Stored items:
******

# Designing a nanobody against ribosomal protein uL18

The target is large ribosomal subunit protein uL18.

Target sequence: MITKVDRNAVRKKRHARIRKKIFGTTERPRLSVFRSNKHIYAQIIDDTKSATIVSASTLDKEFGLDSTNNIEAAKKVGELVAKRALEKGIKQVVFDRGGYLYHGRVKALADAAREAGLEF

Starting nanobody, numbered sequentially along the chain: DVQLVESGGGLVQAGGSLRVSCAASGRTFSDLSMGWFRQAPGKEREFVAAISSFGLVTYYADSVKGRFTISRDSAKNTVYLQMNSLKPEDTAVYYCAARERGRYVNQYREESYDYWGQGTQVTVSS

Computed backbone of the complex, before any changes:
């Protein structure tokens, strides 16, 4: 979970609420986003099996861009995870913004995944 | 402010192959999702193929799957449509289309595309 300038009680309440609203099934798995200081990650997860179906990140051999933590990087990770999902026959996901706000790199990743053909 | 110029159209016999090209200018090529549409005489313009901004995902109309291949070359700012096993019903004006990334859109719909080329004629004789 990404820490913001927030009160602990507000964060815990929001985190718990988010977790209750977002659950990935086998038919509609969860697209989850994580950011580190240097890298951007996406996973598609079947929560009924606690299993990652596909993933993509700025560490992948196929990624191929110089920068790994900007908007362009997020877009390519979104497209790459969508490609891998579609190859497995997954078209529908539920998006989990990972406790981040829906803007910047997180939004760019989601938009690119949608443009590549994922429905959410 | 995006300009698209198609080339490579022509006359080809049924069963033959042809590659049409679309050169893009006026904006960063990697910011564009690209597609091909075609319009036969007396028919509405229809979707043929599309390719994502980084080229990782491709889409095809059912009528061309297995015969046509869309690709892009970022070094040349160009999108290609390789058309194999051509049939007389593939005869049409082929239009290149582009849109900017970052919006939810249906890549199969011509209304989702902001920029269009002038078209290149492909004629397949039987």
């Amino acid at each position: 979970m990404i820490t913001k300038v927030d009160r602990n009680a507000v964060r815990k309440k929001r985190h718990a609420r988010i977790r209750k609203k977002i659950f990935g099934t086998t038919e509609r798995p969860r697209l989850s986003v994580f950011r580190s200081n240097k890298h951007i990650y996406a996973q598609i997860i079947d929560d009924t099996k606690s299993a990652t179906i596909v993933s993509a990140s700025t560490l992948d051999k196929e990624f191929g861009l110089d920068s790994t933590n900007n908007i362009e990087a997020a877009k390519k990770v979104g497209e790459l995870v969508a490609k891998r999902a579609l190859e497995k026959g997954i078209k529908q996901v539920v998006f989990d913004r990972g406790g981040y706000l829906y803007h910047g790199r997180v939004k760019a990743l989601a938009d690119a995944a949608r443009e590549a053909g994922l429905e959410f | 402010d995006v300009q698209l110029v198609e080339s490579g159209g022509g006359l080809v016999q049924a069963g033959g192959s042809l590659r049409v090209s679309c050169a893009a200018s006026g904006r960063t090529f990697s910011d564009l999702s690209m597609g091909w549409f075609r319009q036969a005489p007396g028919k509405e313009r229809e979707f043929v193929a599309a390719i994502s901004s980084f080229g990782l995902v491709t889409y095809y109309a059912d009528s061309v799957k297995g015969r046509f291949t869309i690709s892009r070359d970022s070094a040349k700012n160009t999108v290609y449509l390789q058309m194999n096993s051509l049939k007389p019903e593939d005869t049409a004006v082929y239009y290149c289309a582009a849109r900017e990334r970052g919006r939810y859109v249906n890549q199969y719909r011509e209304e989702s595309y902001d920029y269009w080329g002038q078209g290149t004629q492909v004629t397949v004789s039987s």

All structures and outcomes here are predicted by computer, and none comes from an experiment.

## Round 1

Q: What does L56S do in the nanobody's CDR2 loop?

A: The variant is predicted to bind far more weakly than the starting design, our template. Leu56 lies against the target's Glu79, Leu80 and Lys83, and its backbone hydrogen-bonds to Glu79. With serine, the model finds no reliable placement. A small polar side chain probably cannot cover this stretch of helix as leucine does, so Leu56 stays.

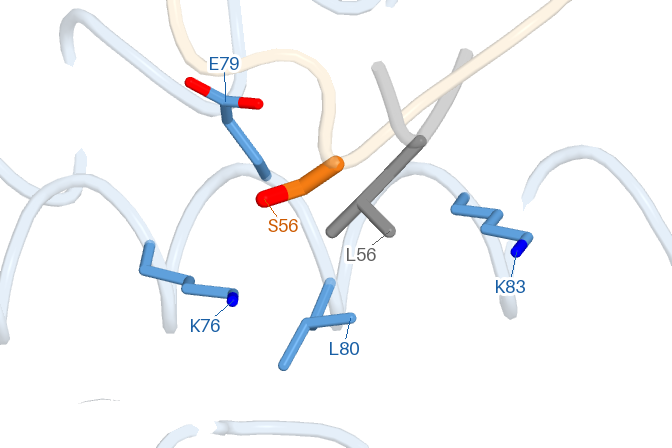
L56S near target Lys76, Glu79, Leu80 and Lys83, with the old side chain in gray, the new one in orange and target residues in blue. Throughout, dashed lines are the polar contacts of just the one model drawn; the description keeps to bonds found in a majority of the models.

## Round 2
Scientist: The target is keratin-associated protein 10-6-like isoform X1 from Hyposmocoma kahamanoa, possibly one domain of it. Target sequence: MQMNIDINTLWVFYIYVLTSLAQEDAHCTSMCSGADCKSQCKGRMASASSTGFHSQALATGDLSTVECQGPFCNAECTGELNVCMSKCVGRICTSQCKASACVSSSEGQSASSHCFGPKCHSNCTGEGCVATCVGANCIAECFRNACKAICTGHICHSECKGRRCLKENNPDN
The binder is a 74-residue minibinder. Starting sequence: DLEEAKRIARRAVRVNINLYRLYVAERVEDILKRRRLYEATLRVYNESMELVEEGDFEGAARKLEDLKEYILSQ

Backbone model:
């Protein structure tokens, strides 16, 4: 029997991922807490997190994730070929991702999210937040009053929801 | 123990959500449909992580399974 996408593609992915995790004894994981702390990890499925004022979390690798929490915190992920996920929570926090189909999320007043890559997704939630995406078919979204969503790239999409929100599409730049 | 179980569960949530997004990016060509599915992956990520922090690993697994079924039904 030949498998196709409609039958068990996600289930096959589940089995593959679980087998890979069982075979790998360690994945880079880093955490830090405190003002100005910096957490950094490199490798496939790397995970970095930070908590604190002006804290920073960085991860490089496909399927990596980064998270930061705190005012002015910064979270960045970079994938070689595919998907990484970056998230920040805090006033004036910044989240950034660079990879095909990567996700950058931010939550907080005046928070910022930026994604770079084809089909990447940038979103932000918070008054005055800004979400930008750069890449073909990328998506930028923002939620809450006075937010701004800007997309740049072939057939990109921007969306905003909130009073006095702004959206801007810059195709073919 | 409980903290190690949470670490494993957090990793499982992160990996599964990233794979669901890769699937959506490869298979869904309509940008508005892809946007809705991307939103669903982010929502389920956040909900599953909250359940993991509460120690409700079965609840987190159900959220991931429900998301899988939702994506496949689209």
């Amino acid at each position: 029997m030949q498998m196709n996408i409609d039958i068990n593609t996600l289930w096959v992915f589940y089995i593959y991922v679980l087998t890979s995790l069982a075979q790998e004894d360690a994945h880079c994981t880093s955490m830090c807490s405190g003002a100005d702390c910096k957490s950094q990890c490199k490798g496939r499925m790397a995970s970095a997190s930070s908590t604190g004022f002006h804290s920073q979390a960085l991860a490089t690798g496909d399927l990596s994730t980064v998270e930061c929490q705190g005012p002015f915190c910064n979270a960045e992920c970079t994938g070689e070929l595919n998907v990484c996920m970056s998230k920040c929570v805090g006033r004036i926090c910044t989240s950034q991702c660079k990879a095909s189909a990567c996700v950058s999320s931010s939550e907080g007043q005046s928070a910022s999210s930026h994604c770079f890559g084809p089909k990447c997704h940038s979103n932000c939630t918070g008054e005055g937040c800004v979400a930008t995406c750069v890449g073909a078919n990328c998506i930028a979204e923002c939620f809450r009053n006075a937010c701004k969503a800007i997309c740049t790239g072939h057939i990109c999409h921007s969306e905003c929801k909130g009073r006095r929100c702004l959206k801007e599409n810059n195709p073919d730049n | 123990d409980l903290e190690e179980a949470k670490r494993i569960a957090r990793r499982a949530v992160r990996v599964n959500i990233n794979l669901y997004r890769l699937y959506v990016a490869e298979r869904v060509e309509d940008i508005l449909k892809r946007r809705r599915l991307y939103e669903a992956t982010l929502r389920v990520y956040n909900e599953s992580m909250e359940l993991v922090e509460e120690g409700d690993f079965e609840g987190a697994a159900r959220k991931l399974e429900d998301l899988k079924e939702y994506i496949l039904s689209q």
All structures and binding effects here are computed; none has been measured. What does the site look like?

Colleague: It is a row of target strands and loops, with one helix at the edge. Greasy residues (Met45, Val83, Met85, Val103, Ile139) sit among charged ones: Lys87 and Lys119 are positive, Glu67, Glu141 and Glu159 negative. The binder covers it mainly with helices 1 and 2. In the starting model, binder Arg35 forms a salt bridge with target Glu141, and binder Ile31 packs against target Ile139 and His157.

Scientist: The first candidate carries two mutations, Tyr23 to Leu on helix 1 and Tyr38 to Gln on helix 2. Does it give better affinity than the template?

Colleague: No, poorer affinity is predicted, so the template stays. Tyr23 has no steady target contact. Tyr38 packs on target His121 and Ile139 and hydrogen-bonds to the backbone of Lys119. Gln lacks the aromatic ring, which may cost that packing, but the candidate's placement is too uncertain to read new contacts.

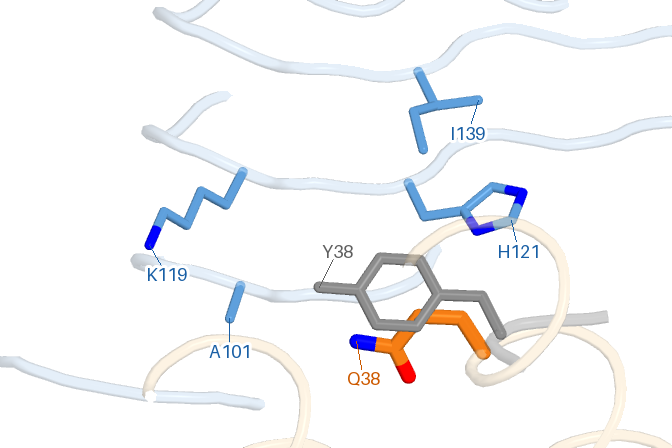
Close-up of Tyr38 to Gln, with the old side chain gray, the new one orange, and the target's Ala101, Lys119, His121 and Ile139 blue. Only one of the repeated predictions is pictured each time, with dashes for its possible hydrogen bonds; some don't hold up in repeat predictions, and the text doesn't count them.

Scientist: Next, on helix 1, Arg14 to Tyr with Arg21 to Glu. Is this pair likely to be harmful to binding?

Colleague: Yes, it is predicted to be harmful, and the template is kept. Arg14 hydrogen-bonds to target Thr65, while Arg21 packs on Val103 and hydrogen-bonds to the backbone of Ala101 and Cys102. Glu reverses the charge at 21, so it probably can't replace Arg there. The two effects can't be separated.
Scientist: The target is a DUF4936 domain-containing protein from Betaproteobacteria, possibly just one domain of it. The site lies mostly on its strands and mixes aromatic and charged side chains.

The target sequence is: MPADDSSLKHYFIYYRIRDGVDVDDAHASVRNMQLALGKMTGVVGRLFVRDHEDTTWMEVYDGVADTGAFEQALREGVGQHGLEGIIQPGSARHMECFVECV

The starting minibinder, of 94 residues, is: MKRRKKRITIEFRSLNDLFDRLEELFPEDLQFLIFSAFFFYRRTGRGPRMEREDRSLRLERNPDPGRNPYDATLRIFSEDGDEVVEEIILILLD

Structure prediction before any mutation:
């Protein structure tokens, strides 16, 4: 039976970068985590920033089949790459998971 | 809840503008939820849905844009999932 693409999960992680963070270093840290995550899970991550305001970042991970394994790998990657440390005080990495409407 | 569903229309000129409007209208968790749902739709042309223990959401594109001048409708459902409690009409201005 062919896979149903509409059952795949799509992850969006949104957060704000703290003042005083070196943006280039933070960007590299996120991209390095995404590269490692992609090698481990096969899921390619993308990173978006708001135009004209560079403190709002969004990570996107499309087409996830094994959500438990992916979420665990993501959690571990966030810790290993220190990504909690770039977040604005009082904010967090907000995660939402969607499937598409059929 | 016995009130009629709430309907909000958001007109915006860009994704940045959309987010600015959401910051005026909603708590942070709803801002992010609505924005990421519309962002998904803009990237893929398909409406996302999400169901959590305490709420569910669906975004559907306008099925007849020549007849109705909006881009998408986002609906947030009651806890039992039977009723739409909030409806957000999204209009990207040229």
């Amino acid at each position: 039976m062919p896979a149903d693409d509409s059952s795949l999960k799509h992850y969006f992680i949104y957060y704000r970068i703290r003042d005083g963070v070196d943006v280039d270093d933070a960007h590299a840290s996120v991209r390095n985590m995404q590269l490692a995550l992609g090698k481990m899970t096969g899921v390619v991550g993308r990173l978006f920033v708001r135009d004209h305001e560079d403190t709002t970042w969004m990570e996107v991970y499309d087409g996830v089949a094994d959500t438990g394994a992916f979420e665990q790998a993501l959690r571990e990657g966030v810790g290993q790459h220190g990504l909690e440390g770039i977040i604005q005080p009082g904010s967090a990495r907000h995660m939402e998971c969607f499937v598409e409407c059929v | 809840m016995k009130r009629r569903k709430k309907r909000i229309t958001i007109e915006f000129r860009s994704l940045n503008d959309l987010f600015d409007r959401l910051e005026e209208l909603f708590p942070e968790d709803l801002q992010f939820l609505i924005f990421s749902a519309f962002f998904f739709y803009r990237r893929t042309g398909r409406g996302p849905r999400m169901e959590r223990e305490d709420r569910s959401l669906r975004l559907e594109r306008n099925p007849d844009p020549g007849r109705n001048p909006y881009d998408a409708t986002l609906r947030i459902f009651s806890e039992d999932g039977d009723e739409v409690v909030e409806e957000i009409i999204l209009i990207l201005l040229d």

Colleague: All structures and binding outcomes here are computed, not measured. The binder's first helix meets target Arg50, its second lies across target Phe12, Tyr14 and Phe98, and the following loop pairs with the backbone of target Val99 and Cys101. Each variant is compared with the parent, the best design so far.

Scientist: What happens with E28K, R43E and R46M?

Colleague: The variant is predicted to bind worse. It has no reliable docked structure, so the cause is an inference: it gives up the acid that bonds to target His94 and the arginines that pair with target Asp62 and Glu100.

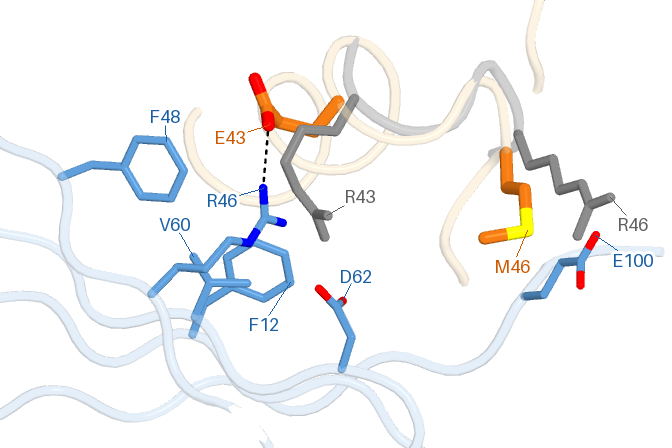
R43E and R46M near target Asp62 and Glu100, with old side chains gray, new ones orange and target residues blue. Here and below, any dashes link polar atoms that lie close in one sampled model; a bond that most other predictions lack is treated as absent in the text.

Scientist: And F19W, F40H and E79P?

******

### [Required action]
Copy every line of the entries above in which "probably" occurs.

### [Expected answer]
A: The variant is predicted to bind far more weakly than the starting design, our template. Leu56 lies against the target's Glu79, Leu80 and Lys83, and its backbone hydrogen-bonds to Glu79. With serine, the model finds no reliable placement. A small polar side chain probably cannot cover this stretch of helix as leucine does, so Leu56 stays.
Colleague: Yes, it is predicted to be harmful, and the template is kept. Arg14 hydrogen-bonds to target Thr65, while Arg21 packs on Val103 and hydrogen-bonds to the backbone of Ala101 and Cys102. Glu reverses the charge at 21, so it probably can't replace Arg there. The two effects can't be separated.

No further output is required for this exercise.